Leading edge migratory dynamics. The leading edge destabilises into individually migrating cells when the cell cortex contractility \({\lambda }_{{\rm{cont}}}\) increases from 2 (a) to 6 (b) and then to 7 (c). Screenshots are taken at the end of the simulations. \({\lambda }_{{\rm{adh}}}=-\,20\). Other simulation parameters are in Table 1. Colour bar: the cell polarity magnitude \(|{\overrightarrow{p}}_{\sigma }|\).

Summary and Outlook

In this paper, we studied the collective migration of epithelial cells in a confluent monolayer exposed to free space. Our simulations identified that the cortex contractility, not adhesion of the cells is a key model parameter that controls the transitions between swirling movements and well aligned cell sheet migration. Strong contractility can destabilise the advancement of the leading edge, block the propagation of the polarisation wave, and inhibit the collective coherent migration.

Our model also indicates that the cells cortex contractility plays an essential role in regulating the formation of the swirling movement, i.e. the swirls are more likely to form when the cortex contractility is weak; see Fig. 4(a,b). This is explained using Eqs. (14). Cells with a weak cortex contractility (e.g., \({\lambda }_{{\rm{cont}}}=0.3\)) can more easily change their shape which can also lead to the displacement of the center of mass of the cells. This displacement can spontaneously polarise the cell, due to the bistable behaviour of the cell polarity \(|{\overrightarrow{p}}_{\sigma }|\); see Fig. 1(a). The spontaneous cell polarisation becomes more likely when the polarisation threshold \(\alpha \) is lower. This resembles the experimental observations showing that the intensity of the polarisation promotes the appearance of the swirls58. Then, the motile force \({\overrightarrow{F}}_{\sigma }\) generated by a spontaneous polarisation is transmitted to the neighbouring cells leading to the formation of swirling movements. This suggests that sufficiently strengthening the cells cortical contractility would increase the overall alignment of the migration by transforming the swirling movements into a directed cell sheet migration; see Fig. 4(a,b).

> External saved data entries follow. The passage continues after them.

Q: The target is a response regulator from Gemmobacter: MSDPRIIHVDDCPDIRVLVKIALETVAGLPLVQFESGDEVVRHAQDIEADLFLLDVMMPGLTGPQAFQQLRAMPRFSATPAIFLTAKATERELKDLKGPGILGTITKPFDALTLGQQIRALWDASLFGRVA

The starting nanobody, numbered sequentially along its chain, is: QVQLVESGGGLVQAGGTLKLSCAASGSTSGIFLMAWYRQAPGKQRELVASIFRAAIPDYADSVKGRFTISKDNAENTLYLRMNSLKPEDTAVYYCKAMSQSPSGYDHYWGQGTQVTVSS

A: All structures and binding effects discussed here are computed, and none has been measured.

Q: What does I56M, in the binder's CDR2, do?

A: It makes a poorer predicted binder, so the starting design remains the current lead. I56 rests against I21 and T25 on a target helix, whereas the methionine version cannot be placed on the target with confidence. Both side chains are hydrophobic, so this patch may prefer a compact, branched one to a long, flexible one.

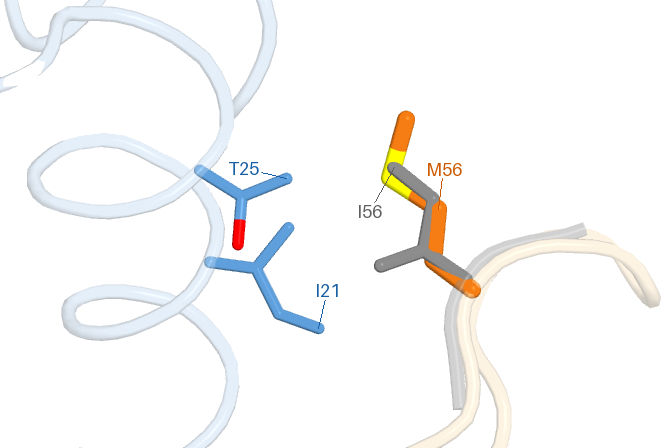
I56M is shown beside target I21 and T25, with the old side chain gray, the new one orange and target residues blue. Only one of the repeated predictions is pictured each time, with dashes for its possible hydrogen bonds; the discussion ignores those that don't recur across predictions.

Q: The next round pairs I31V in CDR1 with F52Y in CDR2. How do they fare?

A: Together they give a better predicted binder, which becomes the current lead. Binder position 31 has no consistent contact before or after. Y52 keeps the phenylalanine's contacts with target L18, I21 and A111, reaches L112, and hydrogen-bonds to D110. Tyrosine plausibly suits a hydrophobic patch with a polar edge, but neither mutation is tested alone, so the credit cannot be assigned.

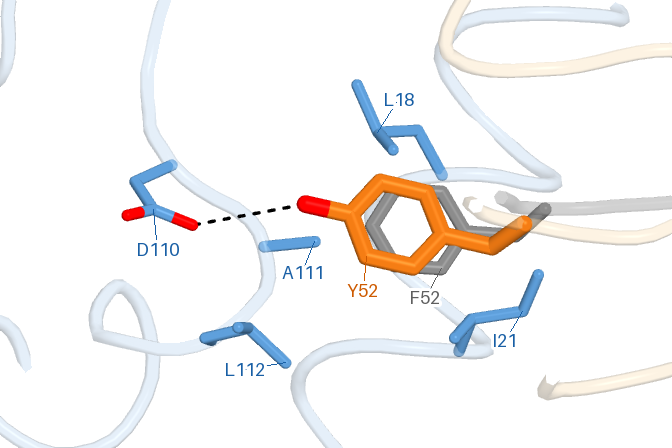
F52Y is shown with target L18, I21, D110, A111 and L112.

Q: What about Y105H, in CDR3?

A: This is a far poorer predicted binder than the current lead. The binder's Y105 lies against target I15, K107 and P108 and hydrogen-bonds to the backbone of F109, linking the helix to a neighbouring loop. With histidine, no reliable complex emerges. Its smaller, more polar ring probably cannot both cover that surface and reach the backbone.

On the other hand, excessive strengthening of the cells cortex contractility can block the collective migration in a monolayer; see Fig. 5(b) and Movie 5. A tight cortical contractility results in symmetric hexagon-like cell shapes corresponding to the “hard” regime (Fig. 2) that blocks the cells polarisation by limiting their deformation and motility. The “hard” cell shapes can only have relatively little displacement of the center of mass, corresponding to weak cell polarity and motile force. This blockage of the active motility can also be caused by increasing the decay rate of the cell polarisation \(\beta \). At high \(\beta \), the cells do not possess non-zero steady-state for the polarity and their polarity magnitude can only stabilise at zero; see Fig. 1(a) and our discussion in35. Then, starting with an initial polarity, the cells gradually loose their polarity and stop moving. Therefore, the polarisation wave becomes unstable and disappears gradually after the barrier is lifted; see Movie 6.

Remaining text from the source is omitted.